TG6002 Next generation Oncolytic Virus get Approval for Clinical Trails

Release Date: 26-Sep-2019

A new virus based immunotherapy was design and developed by a biotech company, for the treatment of solid tumors.  They got approval from the UK Medicines and Healthcare Products Regulatory Agency (MHRA) for phase I/IIa clinical trial of TG6002. This pharmaceutical product is administered via infusion in the intrahepatic artery (IHA) in the patient of colorectal cancer with unrespectable liver metastases (CRLM).


TG6002 is an oncolytic virus of next-generation, which works on multiple mechanism of action. It is developed in such a manner that it performs a variety of function in the body such as oncolysis, production of 5-FU and stimulating the immune response. TG6002 has been shown to induce both response in the primary tumor and an immune-mediated regression of distant metastases in preclinical experiments. It performs a local function of conversion of prodrug 5-FU into 5-FU and kills the cancerous cells.

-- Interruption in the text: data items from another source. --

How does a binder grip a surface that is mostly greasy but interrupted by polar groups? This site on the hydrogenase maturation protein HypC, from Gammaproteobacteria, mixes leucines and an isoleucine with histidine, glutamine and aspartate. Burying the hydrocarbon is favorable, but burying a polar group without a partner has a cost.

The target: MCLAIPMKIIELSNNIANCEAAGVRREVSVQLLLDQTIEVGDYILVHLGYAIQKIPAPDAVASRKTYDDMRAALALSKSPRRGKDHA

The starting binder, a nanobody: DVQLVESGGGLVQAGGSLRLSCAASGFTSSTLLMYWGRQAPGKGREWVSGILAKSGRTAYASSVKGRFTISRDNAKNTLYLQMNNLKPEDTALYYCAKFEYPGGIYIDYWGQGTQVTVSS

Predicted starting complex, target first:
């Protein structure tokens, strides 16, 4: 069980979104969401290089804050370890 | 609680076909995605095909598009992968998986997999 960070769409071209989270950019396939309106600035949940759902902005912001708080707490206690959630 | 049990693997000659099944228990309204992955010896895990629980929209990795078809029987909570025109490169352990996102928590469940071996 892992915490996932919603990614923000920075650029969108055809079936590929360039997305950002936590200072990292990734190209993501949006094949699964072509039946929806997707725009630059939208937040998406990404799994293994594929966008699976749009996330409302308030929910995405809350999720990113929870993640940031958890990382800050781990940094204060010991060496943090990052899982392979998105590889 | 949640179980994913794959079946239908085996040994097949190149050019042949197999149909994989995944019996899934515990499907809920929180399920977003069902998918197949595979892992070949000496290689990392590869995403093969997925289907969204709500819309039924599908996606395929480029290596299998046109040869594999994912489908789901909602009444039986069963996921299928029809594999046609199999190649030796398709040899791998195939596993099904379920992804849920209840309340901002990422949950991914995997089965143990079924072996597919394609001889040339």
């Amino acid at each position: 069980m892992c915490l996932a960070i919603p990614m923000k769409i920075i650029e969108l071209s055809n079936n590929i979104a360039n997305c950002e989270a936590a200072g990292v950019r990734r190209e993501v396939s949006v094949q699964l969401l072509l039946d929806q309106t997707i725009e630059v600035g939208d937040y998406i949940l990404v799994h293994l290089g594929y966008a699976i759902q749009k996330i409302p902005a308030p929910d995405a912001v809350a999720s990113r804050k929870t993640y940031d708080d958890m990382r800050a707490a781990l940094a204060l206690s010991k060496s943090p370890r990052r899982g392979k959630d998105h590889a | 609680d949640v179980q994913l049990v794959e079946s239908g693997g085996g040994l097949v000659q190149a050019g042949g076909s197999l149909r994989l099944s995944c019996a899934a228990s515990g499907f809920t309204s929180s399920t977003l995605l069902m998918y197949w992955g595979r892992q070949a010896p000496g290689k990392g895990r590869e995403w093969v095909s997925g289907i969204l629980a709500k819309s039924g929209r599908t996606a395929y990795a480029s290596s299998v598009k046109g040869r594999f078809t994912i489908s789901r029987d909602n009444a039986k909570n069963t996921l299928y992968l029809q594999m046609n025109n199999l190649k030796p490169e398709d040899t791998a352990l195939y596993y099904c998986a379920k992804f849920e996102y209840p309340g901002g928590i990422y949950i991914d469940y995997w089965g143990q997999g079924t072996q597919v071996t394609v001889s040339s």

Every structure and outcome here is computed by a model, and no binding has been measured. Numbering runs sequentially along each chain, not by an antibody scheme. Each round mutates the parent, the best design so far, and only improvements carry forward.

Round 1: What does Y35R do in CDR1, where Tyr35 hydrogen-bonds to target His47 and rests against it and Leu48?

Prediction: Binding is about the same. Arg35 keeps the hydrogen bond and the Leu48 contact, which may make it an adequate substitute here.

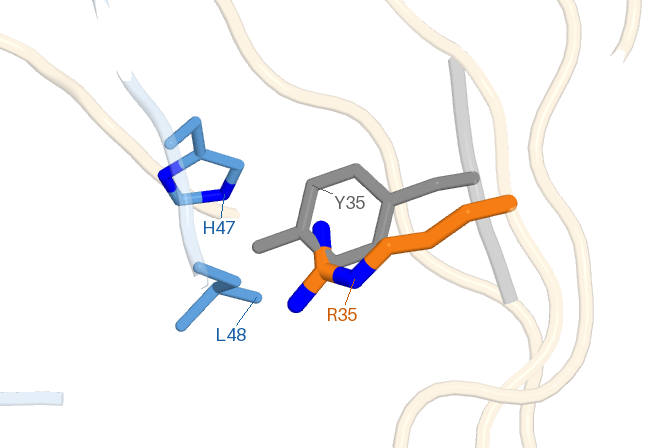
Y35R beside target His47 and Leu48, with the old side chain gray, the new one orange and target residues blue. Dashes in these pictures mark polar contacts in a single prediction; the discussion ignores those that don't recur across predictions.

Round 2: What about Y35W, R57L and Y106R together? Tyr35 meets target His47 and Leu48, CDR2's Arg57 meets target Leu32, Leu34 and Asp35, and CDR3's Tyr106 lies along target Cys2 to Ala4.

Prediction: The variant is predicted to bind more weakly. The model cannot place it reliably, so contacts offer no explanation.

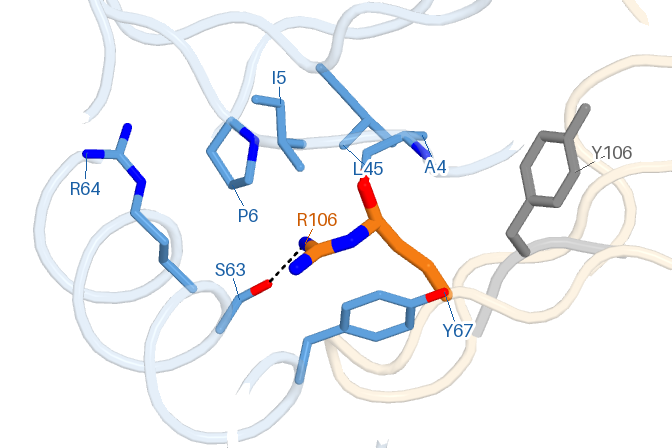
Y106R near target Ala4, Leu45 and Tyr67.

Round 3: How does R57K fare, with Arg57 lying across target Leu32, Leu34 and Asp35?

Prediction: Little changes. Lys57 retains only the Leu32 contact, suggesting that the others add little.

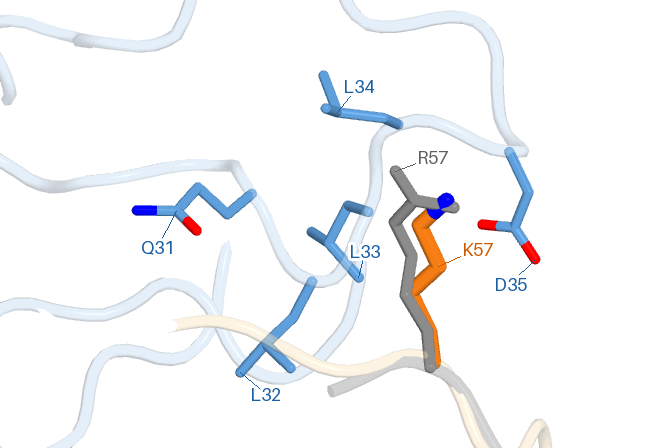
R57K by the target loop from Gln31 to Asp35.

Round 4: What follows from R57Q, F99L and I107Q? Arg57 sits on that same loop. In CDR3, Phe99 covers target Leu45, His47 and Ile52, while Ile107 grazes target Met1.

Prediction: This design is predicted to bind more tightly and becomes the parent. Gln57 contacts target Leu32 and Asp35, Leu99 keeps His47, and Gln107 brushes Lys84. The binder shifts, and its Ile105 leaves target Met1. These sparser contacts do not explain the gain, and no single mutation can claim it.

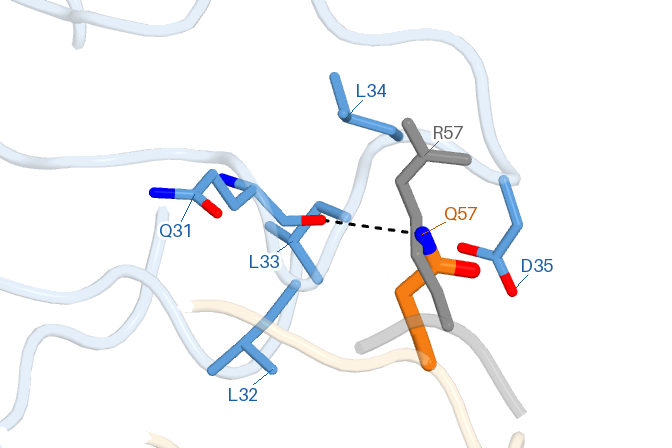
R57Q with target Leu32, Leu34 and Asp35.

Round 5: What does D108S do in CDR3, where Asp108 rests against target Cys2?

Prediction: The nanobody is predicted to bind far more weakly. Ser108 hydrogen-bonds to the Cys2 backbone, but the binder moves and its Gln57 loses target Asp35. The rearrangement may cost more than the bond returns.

According to the Dr. Maud Brandely, MD, PhD, Chief Medical Officer of Transgene, Current systemic therapies prolong survival of CRLM patients at the cost of significant side effects. We believe that TG6002 therapy administered via an IHA infusion potentially offers an additional effective and well tolerated treatment modality for these difficult to treat patients.


He also added that By administering it via the intrahepatic artery, we believe we can conveniently deliver more concentrated doses of TG6002 to the tumor, to achieve better outcomes for unresectable colorectal cancer, whilst limiting systemic exposure. In parallel, Transgene is conducting a Phase 1/2 trial to investigate TG6002 in colorectal cancer patients when given intravenously


The trail performed is a single-arm open-label Phase 1/2a trial. This trail is performing for evaluating the safety, pharmacokinetics and efficacy of repeated and ascending doses of TG6002. The route of administration used in the study is parental, through intrahepatic artery. Oral 5-FC is also administered in the patient during the study, which is a non-cytotoxic pro-drug that can be converted in 5-FU. The study is expected to start in last of 2019 and could enroll up to 75 patients.